Graphique : Production non conforme (% production totale de nouveaux crédits)
Le Haut Conseil a maintenu une vigilance élevée face aux risques pour la stabilité financière liés à la crise
L’endettement élevé du secteur privé non financier s’est encore accru pendant la crise et reste un sujet de vigilance de premier plan pour le Haut Conseil. Outre son action sur l’endettement des ménages, il a également décidé de proroger jusqu’en 2023 sa mesure relative aux grands risques, qui limite l’exposition bilatérale des banques systémiques françaises aux grandes entreprises très endettées. Il a en outre suivi avec attention l’évolution de certains segments de marché davantage affectés par la crise. C’est le cas d’abord des fonds monétaires, auquel est consacré un chapitre thématique de ce rapport annuel. Ces fonds ont subi des rachats importants en mars 2020 avant que la confiance sur le marché ne soit rétablie grâce aux divers dispositifs de soutien. Des travaux internationaux et européens ont été lancés sur le cadre réglementaire des fonds monétaires, afin de rendre cet écosystème plus résilient à des chocs systémiques comme celui connu en 2020. Le Haut Conseil a analysé les développements intervenus en France et suit avec attention les réflexions en cours au niveau international et les initiatives règlementaires qui devraient en découler. La crise a aussi un double impact sur l’immobilier commercial : un impact conjoncturel, car la baisse de l’activité pèse sur la demande de bureaux et de locaux commerciaux, et un impact structurel, avec le développement du télétravail et du commerce en ligne. Ainsi, dès 2020, le volume de transactions et les prix sur le marché ont baissé, bien que modérément, et les cours des sociétés immobilières ont fortement chuté.

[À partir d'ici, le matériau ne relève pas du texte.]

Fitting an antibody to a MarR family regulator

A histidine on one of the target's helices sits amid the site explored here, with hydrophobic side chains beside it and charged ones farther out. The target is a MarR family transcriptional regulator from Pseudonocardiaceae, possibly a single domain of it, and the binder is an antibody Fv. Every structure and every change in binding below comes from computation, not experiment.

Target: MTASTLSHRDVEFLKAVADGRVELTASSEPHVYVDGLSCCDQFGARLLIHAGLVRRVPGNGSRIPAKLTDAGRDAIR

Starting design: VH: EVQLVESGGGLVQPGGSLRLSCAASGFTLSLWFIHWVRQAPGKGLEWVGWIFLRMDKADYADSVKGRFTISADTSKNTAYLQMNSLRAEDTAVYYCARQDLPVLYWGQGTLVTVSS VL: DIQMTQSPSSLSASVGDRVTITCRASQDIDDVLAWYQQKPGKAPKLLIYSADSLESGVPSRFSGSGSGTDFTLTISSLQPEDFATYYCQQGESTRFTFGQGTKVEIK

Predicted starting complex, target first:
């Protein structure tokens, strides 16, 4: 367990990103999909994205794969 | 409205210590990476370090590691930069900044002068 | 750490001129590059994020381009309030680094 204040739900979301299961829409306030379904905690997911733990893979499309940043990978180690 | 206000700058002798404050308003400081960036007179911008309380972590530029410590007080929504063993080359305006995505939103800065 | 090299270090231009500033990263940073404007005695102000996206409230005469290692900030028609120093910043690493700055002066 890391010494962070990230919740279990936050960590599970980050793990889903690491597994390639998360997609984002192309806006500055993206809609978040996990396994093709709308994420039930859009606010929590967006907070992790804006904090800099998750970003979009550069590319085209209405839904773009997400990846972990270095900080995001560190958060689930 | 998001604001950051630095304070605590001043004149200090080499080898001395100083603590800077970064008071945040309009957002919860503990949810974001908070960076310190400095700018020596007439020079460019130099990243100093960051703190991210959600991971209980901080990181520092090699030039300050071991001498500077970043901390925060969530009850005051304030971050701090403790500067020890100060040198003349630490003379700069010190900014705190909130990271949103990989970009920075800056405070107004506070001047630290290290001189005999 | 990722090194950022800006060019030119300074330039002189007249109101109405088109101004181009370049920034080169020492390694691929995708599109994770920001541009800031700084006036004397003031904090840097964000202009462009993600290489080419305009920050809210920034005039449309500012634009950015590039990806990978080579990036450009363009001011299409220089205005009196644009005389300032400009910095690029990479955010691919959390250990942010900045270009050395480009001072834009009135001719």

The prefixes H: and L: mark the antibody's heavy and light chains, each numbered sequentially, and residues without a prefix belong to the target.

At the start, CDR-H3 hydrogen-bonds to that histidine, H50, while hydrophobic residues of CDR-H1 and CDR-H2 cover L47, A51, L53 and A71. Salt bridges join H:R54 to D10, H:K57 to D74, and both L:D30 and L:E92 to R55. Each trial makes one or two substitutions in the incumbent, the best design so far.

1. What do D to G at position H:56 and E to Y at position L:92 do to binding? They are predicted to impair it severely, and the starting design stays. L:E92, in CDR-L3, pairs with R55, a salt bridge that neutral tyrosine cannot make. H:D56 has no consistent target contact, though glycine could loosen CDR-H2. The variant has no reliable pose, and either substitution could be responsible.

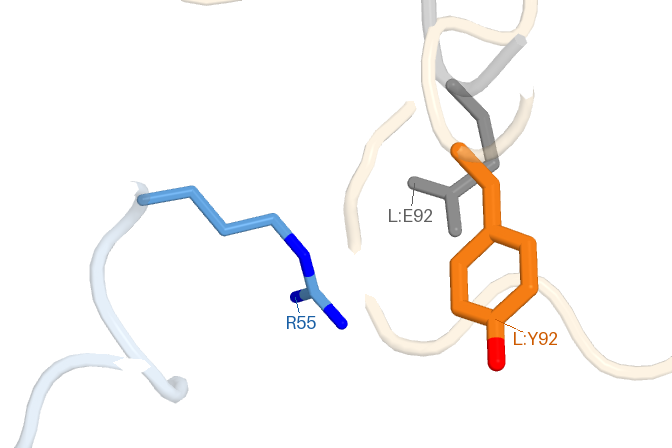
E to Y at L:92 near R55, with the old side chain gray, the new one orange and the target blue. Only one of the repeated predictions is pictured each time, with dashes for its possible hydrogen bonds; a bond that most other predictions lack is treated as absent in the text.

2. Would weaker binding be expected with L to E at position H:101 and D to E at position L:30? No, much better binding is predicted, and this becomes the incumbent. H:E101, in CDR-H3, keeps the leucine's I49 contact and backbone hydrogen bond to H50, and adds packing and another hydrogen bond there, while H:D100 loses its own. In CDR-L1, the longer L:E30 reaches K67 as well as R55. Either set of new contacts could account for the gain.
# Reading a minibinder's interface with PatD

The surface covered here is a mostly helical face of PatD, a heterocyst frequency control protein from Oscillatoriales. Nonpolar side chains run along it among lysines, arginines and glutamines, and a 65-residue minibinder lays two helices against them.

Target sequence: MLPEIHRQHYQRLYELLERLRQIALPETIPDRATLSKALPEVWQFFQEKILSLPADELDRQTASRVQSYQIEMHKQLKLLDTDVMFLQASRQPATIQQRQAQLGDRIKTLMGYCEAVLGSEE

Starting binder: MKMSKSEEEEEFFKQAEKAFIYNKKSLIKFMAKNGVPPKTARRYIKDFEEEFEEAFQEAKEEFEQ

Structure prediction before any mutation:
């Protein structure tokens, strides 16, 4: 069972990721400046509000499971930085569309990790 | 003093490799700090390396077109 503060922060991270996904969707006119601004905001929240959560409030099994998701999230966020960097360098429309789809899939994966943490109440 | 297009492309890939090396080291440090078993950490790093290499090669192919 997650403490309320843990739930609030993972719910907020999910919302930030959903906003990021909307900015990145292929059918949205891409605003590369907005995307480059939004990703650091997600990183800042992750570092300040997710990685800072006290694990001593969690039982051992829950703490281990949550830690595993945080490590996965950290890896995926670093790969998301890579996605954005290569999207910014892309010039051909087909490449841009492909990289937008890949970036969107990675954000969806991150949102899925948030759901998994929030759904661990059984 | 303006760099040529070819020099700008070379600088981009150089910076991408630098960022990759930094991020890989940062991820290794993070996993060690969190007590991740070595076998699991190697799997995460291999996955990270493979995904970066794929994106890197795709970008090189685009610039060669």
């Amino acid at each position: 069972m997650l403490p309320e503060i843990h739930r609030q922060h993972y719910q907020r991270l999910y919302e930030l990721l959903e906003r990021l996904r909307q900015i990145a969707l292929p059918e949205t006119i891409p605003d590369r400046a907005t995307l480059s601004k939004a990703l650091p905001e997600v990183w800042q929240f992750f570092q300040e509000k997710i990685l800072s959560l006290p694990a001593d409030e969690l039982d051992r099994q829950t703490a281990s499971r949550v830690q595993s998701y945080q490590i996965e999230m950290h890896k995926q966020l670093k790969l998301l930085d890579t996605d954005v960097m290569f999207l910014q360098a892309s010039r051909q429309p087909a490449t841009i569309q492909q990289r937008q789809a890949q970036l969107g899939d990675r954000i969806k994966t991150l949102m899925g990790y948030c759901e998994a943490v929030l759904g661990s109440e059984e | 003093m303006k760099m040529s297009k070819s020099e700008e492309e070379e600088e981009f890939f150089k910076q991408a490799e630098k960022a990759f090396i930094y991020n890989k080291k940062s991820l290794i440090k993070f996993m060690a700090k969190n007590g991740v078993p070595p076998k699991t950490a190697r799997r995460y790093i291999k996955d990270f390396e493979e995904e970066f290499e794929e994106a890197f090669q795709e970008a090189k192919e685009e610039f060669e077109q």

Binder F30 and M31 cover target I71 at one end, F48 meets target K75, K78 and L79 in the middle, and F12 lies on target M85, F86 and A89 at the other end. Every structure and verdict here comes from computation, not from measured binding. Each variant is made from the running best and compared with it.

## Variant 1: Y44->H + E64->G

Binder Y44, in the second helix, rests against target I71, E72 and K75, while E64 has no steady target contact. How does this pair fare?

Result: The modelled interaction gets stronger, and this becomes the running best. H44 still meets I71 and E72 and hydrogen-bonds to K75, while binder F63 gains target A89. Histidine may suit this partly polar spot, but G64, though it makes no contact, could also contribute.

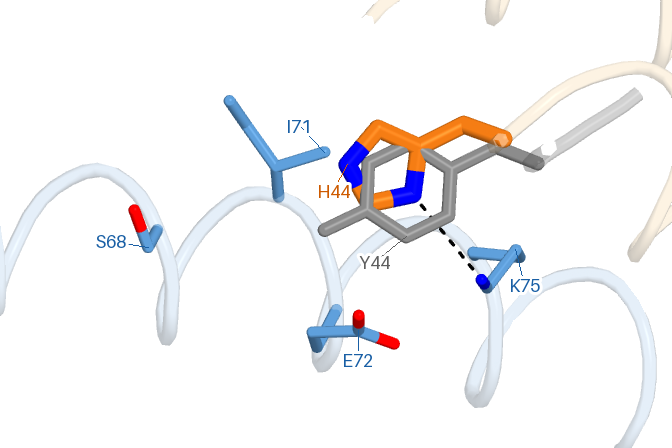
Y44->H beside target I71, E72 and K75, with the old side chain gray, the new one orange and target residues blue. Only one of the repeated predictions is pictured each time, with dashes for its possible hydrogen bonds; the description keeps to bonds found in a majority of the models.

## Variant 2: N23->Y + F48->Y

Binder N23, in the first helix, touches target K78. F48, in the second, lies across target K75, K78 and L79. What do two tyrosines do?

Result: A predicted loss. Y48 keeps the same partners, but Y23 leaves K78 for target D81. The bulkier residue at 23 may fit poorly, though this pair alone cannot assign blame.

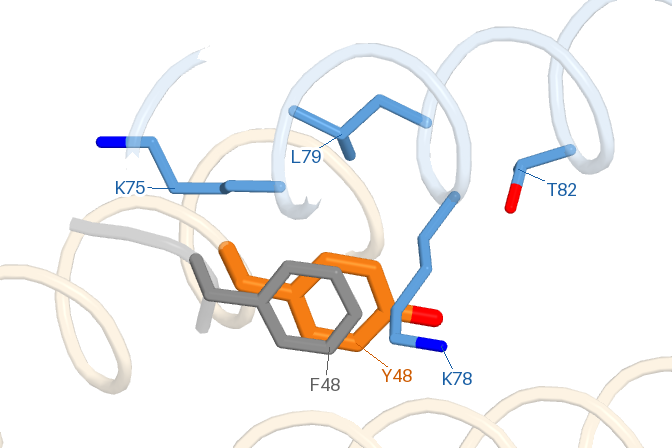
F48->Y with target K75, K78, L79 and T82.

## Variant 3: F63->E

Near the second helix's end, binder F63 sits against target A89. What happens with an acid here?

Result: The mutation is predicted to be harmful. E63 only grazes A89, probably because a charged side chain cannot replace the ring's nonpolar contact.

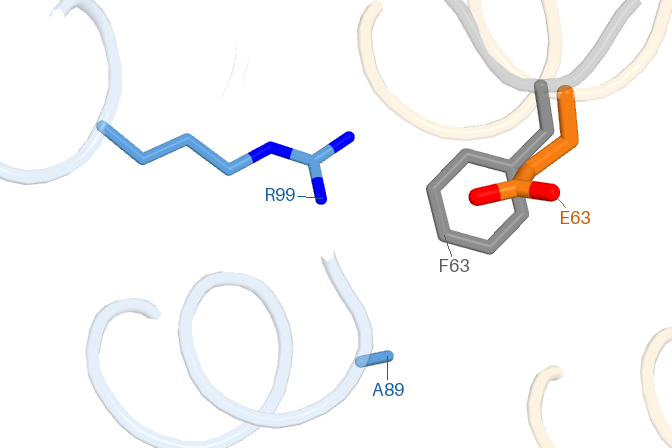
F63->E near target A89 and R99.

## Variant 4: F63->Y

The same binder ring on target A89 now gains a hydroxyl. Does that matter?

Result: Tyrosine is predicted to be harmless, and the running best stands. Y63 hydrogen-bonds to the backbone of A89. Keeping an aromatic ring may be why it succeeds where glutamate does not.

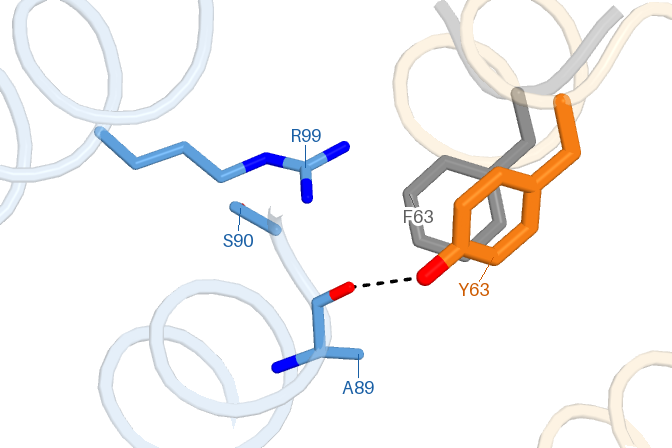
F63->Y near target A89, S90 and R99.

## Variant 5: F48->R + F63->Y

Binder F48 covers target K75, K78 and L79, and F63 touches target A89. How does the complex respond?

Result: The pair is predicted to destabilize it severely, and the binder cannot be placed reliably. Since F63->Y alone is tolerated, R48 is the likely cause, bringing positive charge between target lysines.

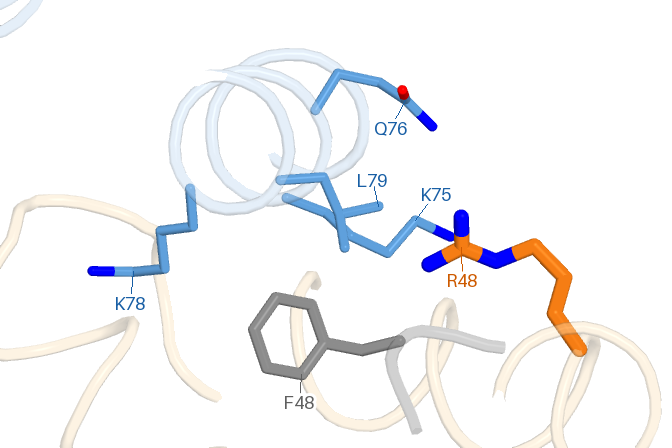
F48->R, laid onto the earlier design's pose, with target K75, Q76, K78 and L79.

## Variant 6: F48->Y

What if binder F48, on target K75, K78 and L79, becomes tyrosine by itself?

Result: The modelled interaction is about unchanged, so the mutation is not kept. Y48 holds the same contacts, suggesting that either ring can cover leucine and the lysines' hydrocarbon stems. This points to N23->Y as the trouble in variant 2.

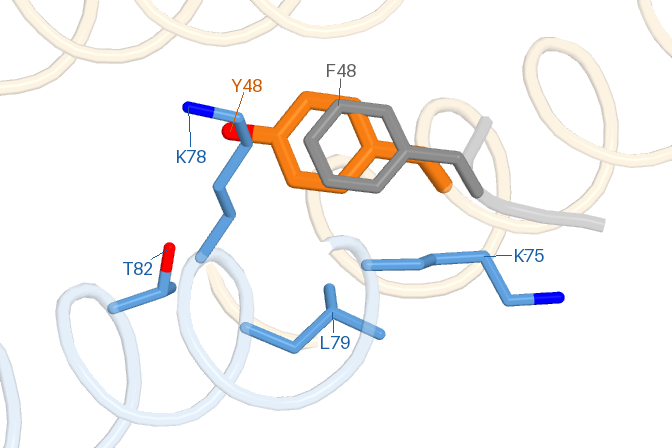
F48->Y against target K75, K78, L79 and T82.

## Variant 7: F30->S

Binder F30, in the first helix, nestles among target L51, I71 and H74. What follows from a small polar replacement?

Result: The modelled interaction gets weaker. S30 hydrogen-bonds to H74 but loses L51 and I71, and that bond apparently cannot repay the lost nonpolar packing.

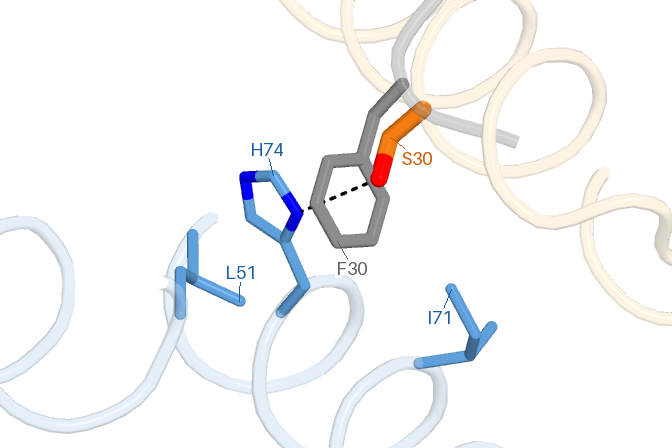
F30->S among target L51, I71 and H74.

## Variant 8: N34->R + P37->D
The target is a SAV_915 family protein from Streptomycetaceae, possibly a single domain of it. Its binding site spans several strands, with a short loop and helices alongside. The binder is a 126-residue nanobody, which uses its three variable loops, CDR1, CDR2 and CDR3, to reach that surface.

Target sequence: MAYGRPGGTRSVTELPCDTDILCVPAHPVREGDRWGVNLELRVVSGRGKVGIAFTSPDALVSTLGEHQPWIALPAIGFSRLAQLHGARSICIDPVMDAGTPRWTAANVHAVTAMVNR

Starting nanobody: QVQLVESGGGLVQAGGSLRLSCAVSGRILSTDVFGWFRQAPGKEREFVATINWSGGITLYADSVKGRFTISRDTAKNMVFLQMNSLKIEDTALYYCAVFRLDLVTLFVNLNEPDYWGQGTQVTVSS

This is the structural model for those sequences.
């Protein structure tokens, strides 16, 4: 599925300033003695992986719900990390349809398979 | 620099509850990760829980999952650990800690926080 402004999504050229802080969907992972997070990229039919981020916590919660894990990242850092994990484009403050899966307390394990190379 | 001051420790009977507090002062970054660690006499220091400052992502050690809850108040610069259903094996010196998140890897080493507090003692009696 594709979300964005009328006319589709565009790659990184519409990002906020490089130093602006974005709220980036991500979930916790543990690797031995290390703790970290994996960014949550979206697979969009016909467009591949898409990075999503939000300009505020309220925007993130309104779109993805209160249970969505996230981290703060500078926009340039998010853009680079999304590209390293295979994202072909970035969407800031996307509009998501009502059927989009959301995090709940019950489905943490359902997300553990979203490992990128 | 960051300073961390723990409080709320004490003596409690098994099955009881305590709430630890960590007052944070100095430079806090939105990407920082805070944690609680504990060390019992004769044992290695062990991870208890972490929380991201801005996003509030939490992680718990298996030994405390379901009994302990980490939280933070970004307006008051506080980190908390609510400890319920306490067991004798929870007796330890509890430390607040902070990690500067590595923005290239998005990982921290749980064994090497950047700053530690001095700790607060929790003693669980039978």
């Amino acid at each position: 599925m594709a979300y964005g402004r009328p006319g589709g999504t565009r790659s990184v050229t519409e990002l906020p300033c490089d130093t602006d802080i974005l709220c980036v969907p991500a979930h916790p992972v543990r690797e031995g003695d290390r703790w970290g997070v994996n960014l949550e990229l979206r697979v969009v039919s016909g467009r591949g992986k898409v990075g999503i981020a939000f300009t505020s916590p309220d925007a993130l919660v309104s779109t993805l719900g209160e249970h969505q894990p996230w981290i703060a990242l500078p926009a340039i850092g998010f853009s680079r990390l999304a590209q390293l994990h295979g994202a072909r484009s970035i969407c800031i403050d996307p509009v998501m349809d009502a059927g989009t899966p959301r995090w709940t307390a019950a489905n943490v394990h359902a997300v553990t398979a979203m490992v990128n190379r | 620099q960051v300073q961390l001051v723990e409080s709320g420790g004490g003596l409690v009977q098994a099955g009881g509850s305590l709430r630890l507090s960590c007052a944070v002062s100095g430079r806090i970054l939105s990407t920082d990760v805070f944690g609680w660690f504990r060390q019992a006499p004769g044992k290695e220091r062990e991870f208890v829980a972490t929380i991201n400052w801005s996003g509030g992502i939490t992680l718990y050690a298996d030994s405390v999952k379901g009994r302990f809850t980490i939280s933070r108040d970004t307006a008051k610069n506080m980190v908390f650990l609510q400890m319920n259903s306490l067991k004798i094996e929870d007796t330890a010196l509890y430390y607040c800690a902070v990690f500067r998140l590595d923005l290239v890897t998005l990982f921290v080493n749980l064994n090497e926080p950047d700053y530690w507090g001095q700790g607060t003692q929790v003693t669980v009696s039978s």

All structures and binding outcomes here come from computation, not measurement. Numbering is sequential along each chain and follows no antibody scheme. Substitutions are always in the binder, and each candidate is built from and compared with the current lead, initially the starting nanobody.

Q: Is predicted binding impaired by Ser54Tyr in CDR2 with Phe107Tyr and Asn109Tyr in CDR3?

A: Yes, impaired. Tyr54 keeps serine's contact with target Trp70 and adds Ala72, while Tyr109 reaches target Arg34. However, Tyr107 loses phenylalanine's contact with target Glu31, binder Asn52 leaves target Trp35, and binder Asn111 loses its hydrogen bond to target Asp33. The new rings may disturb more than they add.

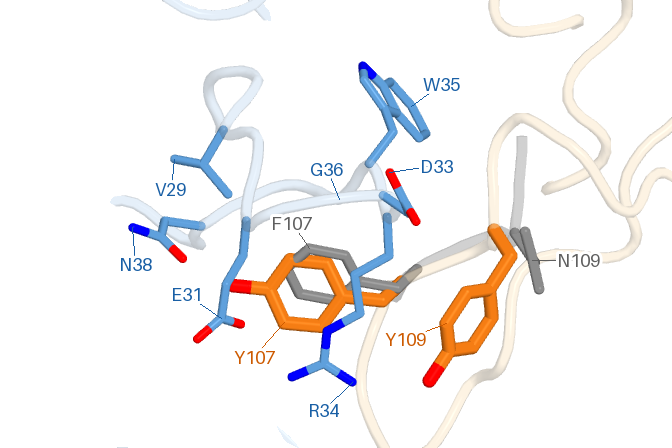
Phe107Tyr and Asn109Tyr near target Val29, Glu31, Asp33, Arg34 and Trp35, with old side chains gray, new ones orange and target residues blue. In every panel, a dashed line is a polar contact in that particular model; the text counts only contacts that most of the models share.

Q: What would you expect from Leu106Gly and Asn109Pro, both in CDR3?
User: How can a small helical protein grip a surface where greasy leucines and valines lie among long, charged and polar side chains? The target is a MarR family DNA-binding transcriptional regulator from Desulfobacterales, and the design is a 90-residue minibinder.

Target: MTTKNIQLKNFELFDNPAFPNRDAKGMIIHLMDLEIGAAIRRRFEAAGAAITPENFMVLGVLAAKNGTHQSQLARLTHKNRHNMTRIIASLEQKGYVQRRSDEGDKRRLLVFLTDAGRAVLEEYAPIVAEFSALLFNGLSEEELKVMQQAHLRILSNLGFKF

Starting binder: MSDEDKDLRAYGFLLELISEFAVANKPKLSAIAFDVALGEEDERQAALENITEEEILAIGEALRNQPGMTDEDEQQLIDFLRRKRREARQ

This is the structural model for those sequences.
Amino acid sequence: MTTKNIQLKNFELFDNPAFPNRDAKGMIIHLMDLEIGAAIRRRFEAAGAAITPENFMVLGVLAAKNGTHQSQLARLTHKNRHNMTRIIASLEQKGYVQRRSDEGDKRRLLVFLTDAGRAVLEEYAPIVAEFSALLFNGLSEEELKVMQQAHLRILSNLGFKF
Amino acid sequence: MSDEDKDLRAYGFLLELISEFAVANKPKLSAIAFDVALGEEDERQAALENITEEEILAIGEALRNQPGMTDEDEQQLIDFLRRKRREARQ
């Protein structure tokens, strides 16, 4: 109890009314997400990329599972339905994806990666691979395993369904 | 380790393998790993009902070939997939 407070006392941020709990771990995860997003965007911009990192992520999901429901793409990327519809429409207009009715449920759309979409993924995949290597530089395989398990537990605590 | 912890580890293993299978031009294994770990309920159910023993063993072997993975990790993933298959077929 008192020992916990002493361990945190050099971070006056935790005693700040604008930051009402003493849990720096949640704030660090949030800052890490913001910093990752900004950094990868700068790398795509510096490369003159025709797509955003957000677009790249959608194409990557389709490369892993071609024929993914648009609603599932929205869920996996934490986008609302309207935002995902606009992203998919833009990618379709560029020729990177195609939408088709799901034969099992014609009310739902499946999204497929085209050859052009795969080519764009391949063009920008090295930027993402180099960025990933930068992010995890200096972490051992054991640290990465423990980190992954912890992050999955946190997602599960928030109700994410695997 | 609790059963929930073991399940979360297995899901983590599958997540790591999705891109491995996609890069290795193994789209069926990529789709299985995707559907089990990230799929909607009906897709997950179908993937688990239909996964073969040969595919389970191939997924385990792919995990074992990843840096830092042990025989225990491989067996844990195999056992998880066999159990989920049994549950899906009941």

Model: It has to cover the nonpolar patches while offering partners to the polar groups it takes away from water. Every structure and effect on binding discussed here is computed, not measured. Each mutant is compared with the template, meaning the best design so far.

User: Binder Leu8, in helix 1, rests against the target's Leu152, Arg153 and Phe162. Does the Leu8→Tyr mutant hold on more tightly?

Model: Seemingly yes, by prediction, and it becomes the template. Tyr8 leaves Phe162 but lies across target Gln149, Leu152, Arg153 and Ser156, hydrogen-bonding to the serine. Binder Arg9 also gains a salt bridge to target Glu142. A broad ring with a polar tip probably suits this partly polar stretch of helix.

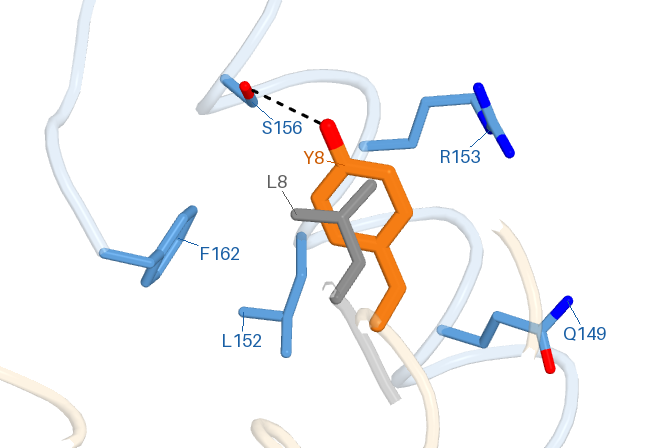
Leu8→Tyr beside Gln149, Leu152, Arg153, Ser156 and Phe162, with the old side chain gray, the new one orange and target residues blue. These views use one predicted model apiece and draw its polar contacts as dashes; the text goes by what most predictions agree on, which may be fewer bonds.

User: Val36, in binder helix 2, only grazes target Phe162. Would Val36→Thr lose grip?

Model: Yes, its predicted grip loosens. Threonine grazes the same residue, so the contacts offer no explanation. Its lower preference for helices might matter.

Le Haut Conseil a aussi analysé l’émergence de nouveaux facteurs de risques pour la stabilité financière, en particulier le changement climatique
Le Haut Conseil s’est également intéressé aux risques pour la stabilité financière liés au changement climatique. Les risques physiques et de transition liés au changement climatique peuvent affecter l’économie dans son ensemble, et donc le système financier. Le HCSF a en particulier pris connaissance des résultats de l’exercice pilote de l’ACPR, qui a permis de dresser une première évaluation de l’impact de ces risques pour les banques et assureurs français à l’horizon 2050. Les résultats montrent que si l’exposition des banques et assurances au risque climatique est globalement modérée, l’impact des scénarios analysés peut être très significatif pour certains secteurs ou certaines régions. Au-delà de cette première appréciation, la connaissance et la prise en compte de ce risque pour les établissements doit être renforcée.